Although some of the developed methods have been described only for polymeric systems, it is envisaged that these release assays could be adapted to any kind of depot system. The use of physiological setups for in vitro release studies could give a better prediction of in vivo behavior, and may open up possible optimizations of drug delivery systems before proceeding into in vivo studies, thus reducing, replacing, and refining the animal studies according to the 3R concept of Russell and Burch [182
]. Ideally, not only the physiological conditions at the injection site should be mimicked, but also possible side effects, like an inflammatory response leading to an increase in the blood circulation and a change in the pH value. In the long-term, the building of a fibrotic capsule should be taken into account.
Depot formulations are an attractive way to administer drugs, with a reduced dosing frequency and a simultaneous improvement of therapeutic efficacy and compliance of patients. Starting with the oldest approach of oily solution for i.m. injection in the 1950s, the continuous and successful development of novel concepts has demonstrated that lipid-based long-acting injectables represent a versatile technology. The whole range of drugs, from small molecules to biomacromolecules like proteins, peptides, and antibodies can be encapsulated thanks to the unique properties of lipids. The increasing number of approved biologics has called for the development of new parenteral drug delivery systems. In particular, in situ forming systems like liquid crystalline depots or phospholipid phase separation gels, liposomes, and implants are used for this purpose. Overall, the two most successful approaches for lipid-based depot formulations are multivesicular liposomes (DepoFoam technology) and liquid crystalline phases (FluidCrystal technology). Products such as Exparel and Buvidal, respectively, are remarkable commercial successes stemming from those depot systems. The two platforms have generated an enthusiastic consensus in the drug delivery community, and an increasing number of research groups are attempting to bring the two concepts a step further, extending the recommended applications or loading novel APIs. A plethora of other long-acting systems have undergone constant further development in recent years, proving their suitability in several in vivo studies, and these will likely be tested in clinical studies in the future. Thanks to new and improved analytical methods it is nowadays possible to visualize the release of drugs and the degradation of the delivery system in vitro and in vivo, enabling the collection of useful information about the systems for further development. Using optimized in vitro release setups mimicking physiological conditions, a better prediction about the in vivo behavior could be obtained.

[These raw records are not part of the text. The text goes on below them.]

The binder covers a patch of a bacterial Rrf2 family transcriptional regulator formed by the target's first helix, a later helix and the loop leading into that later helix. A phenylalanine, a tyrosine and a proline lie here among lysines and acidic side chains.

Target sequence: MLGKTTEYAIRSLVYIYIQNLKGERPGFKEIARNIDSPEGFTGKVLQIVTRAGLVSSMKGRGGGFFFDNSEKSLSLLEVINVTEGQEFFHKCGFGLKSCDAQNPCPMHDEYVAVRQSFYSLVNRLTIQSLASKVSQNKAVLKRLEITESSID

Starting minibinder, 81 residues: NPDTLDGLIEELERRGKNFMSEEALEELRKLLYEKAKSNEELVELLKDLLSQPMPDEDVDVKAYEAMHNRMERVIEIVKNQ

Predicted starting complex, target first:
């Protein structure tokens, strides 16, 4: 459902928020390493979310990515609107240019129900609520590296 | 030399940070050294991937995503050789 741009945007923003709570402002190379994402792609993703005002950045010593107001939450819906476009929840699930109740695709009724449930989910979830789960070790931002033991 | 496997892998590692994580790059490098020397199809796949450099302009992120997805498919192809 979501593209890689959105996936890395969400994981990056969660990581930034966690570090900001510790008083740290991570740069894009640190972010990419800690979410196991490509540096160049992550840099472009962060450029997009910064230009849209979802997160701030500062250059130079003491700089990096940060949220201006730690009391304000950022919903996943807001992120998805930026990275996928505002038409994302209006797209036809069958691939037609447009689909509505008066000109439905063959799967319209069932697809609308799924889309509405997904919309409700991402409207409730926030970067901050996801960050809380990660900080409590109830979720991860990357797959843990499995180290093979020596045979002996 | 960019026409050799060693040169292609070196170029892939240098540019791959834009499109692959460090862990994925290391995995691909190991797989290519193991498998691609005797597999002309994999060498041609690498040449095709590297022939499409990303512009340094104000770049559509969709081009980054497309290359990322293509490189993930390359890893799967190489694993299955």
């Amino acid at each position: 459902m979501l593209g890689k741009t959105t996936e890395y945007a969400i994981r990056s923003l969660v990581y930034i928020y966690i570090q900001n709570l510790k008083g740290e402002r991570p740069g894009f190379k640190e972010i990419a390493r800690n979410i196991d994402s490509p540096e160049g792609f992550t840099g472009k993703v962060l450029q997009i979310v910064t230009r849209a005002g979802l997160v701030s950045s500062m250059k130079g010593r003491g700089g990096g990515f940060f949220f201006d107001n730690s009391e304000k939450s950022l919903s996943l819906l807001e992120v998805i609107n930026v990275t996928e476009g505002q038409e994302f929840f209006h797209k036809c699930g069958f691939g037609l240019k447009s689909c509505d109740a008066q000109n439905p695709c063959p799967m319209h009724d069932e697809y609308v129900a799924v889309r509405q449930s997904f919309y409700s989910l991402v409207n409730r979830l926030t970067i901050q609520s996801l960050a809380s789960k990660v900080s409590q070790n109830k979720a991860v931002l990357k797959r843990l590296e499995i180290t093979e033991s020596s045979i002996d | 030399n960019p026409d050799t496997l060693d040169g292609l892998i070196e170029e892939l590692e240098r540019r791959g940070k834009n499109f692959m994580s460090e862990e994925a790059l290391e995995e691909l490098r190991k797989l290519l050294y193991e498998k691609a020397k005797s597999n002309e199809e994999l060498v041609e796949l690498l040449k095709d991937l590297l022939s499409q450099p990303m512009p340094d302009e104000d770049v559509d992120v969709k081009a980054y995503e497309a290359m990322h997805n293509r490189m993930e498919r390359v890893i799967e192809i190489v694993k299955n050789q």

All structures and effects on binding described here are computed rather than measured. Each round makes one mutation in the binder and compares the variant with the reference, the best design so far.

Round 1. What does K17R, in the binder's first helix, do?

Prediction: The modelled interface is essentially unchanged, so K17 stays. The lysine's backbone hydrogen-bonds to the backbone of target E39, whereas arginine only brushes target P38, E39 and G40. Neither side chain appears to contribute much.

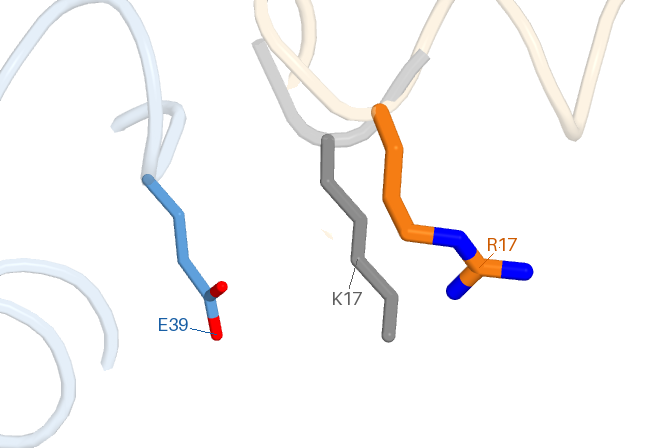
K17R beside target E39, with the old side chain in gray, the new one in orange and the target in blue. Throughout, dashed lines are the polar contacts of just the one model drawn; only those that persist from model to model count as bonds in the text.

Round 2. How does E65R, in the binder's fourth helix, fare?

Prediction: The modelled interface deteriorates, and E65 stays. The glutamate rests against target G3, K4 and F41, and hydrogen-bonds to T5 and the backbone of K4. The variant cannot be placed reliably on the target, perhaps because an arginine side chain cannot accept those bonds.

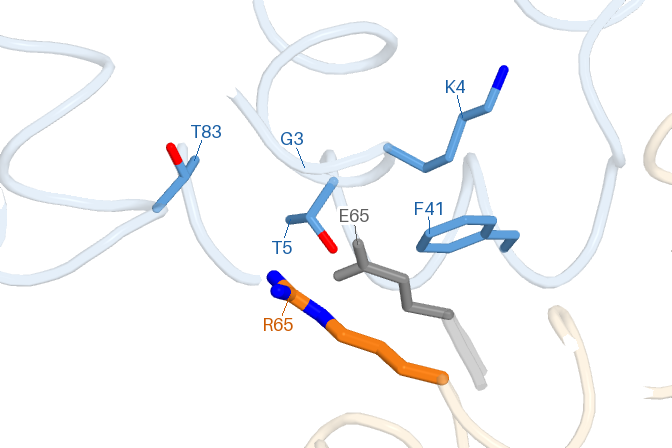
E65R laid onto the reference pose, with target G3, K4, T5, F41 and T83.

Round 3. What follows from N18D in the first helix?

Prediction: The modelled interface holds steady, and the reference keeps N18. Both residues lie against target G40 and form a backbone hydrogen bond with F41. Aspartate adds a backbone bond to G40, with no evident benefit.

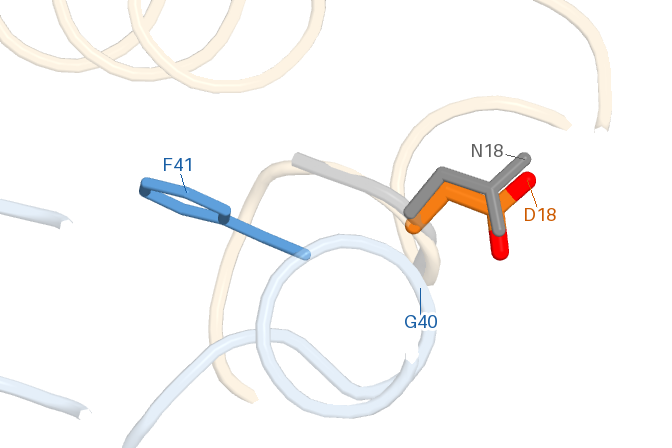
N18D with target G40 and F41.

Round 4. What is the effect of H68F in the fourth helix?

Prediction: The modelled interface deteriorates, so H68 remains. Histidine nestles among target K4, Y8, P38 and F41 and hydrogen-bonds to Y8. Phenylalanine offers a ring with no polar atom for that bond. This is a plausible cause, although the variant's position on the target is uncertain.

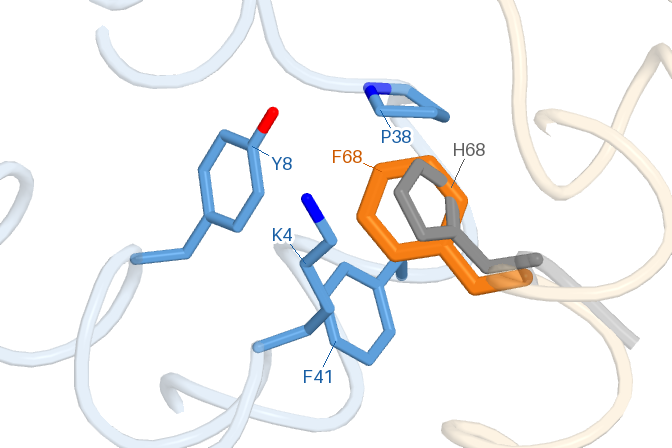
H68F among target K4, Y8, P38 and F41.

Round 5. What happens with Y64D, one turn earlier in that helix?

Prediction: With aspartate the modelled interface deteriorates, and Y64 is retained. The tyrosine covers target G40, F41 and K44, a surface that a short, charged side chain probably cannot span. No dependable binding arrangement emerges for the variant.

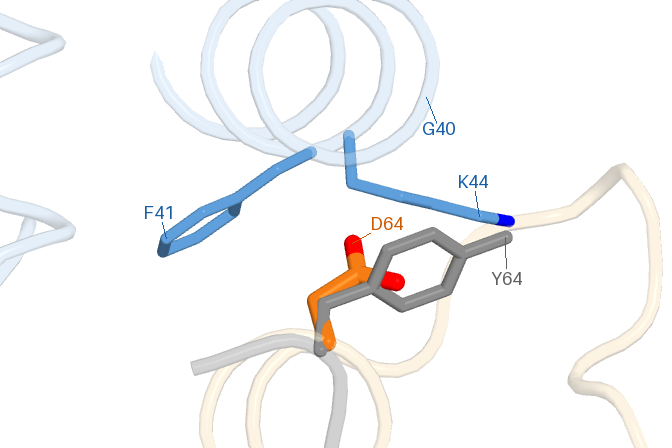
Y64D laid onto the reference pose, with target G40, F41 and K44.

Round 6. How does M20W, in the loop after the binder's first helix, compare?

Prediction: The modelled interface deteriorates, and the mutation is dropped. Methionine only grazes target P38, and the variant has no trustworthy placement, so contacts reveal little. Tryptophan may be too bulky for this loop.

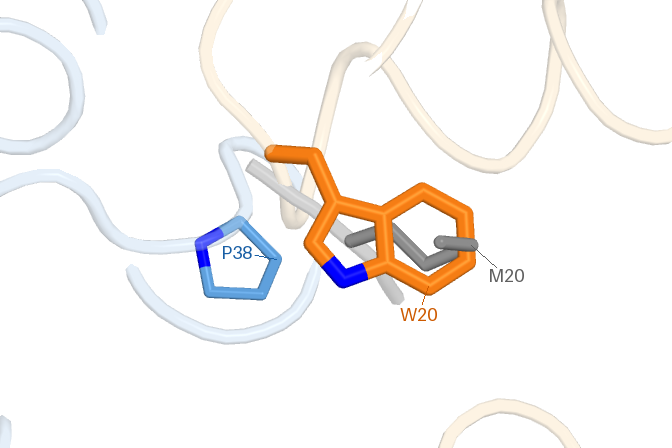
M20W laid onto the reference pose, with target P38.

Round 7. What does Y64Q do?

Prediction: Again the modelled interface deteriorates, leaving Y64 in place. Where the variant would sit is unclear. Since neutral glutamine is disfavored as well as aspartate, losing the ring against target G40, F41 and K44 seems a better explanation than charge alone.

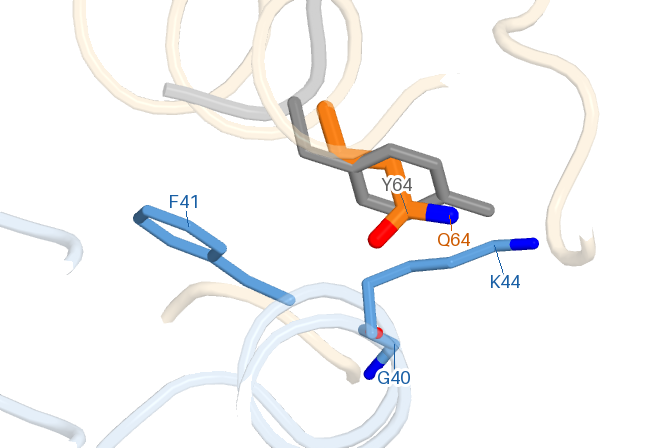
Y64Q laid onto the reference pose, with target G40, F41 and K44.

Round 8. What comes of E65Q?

A universal depot system able to encapsulate any drug, with a tunable release, no toxicity, an easy and inexpensive manufacturing process, and long-term stability remains a Holy Grail in drug delivery. Lipids stand out from other excipients formulating long-acting systems due to their unbeatable biocompatibility and safety profile, especially phospholipids which lack toxicity thanks to their physiological presence. Besides representing an ideal building block for optimal sustained-release platforms of APIs, lipids succeed in enhancing the solubility of poorly water-soluble drugs, in increasing their stability, and in protecting them from degradation, improving their bioavailability overall. From the multitude of lipid-based technologies nowadays available, the most appropriate delivery system for the API to be delivered to treat a specific medical condition can always be identified. The versatility of the lipid excipients can duly ensure further customization, ultimately resulting in a safe injectable depot with an optimal long-acting drug release over a duration of days to weeks.